她看着林知夏那个依旧紧绷着、写满了抗拒的背影,在心里,用一种近乎偏执的、坚定的声音,对自己说——
我不管你现在相不相信。
我不管你心里藏着多少过去。
我也不管你有多害怕,多想逃跑。
林知夏,这辈子,你都别想再一个人待着了。
我一定要,让你和我,过一辈子。
房间里的气氛,陷入了一种微妙的、充满了暗流的沉默之中。
最终,还是苏晚先开了口。
“林老师,”她的声音,已经恢复了平日里的温润和得体,“蛋糕您慢慢吃,时间不早了,您也早点休息。我……就先回去了。”
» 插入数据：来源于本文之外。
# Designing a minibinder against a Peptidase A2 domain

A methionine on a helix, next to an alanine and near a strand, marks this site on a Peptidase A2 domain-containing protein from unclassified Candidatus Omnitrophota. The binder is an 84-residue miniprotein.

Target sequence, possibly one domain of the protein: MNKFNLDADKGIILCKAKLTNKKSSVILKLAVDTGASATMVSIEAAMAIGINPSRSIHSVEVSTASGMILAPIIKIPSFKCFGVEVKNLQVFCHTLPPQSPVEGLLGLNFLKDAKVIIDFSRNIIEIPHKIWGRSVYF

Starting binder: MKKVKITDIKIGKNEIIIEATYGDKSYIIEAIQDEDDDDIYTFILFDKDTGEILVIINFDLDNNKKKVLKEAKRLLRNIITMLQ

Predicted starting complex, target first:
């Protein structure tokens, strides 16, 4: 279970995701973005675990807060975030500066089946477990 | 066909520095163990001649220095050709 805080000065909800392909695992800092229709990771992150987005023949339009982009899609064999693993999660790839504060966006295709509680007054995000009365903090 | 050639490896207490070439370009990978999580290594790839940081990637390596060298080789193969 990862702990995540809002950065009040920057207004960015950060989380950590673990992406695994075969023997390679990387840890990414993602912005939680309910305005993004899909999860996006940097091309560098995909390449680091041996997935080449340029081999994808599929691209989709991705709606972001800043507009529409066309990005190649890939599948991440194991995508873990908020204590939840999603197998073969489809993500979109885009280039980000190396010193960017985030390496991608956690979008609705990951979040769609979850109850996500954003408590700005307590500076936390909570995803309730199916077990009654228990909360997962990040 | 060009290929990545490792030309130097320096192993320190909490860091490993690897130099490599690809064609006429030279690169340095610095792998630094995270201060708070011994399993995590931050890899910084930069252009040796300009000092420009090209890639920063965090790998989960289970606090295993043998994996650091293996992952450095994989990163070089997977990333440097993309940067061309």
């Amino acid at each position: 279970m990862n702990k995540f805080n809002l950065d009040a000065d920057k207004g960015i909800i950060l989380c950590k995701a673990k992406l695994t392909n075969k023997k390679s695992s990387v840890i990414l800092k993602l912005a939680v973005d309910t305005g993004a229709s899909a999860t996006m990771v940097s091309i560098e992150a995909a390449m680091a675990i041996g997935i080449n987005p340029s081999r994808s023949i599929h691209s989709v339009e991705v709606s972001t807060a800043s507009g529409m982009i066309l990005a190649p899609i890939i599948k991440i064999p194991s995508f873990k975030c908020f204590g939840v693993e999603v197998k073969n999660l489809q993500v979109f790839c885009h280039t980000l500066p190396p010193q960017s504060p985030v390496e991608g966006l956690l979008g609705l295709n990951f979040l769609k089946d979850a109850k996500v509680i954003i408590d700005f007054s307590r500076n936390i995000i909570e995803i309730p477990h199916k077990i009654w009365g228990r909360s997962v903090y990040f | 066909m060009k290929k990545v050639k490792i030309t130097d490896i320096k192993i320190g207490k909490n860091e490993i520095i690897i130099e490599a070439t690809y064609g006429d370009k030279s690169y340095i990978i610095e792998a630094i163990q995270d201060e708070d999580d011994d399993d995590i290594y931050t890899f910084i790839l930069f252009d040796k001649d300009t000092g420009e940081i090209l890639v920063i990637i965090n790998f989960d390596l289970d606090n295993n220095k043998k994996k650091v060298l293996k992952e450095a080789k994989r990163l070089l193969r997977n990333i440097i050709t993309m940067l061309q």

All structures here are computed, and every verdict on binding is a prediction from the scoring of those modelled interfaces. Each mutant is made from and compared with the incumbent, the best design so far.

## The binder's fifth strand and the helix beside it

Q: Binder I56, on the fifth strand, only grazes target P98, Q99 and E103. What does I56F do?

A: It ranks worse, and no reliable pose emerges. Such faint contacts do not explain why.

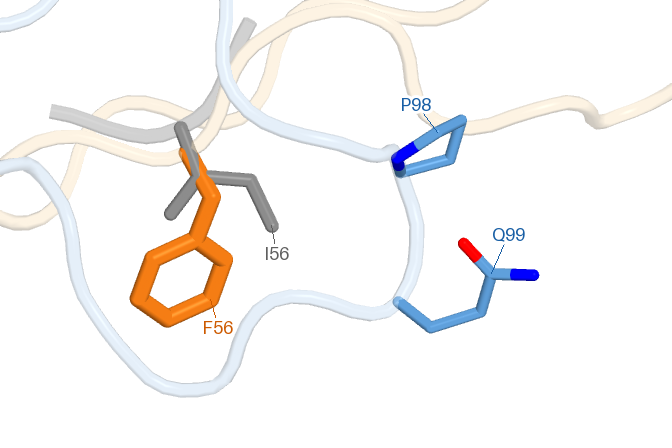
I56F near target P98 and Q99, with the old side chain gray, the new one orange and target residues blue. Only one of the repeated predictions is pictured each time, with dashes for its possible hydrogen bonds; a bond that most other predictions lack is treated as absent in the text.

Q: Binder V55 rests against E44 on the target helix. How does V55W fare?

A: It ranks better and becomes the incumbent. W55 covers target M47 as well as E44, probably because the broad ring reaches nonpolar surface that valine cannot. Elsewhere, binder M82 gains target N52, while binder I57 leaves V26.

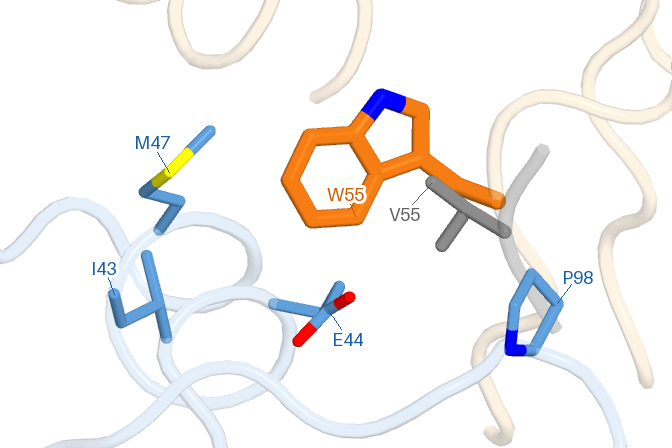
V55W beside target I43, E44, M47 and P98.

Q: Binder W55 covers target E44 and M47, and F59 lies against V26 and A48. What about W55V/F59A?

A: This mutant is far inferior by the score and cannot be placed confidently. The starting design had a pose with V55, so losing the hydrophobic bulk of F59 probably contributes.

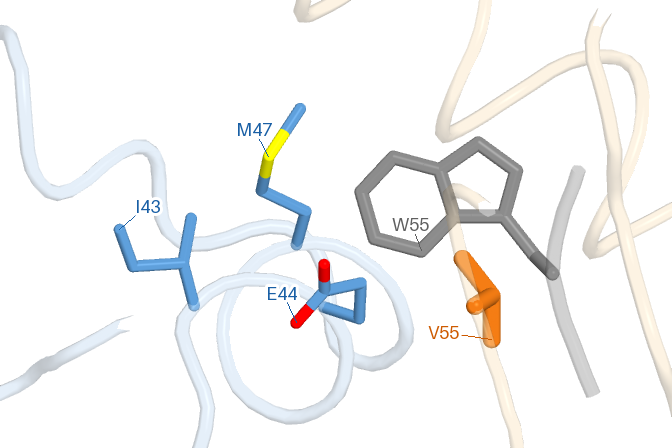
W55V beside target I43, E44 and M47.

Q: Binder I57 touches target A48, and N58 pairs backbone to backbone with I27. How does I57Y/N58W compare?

说完,她没有再多做停留,对着林知夏的背影,轻轻地点了点头,然后便转身,退出了这个让她心跳失速、也让她心生郁闷的房间。
……
从林知夏的房间里出来,苏晚感觉自己像一个刚刚打完一场硬仗的士兵,浑身上下,都充满了脱力般的疲惫。
她没有直接回自己的房间,而是乘坐电梯,来到了酒店顶层的、那个对外的露天观景台。
晚风带着一丝凉意,吹起她乌黑的长发。她走到栏杆边,看着远处城市里璀璨的、宛如星河的夜景,胸口那股郁结之气,才总算消散了一些。
她知道,自己今天,有些冲动了。
她不该在林知夏情绪低落的时候,去进行那场突如其来的告白。那对本就处于极度敏感状态下的她来说,无疑是一种巨大的、让她无法承受的冲击。
可她又控制不住。
当她看到林知夏那双写满了自我怀疑的、脆弱的眼睛时,她只想用尽全身力气,去告诉她——
你很好。
你值得被爱。
苏晚趴在栏杆上,脑海里,反反复复,全都是林知夏的身影。
她时而清冷,时而幼稚,时而脆弱,时而又……可爱得让人心尖发颤。
就在她出神时,旁边不远处的休息区暗影里,忽然传来了一阵窸窸窣窣的、像是有人在翻找什么东西的声音。
苏晚这才注意到,那个角落里,似乎有个人影在。
而且……那头惹眼的、在夜色下依旧能辨认出的粉色头发,好像……还有些眼熟?
她好奇地,凑了过去。
走近了,才发现,居然是纪瑶。
她正以一种极其不雅的姿态,半趴在地上,像是在找什么东西,嘴里还含糊不清地嘟囔着:“我……我的草莓味棒棒糖呢……我明明记得……就放在这里的……”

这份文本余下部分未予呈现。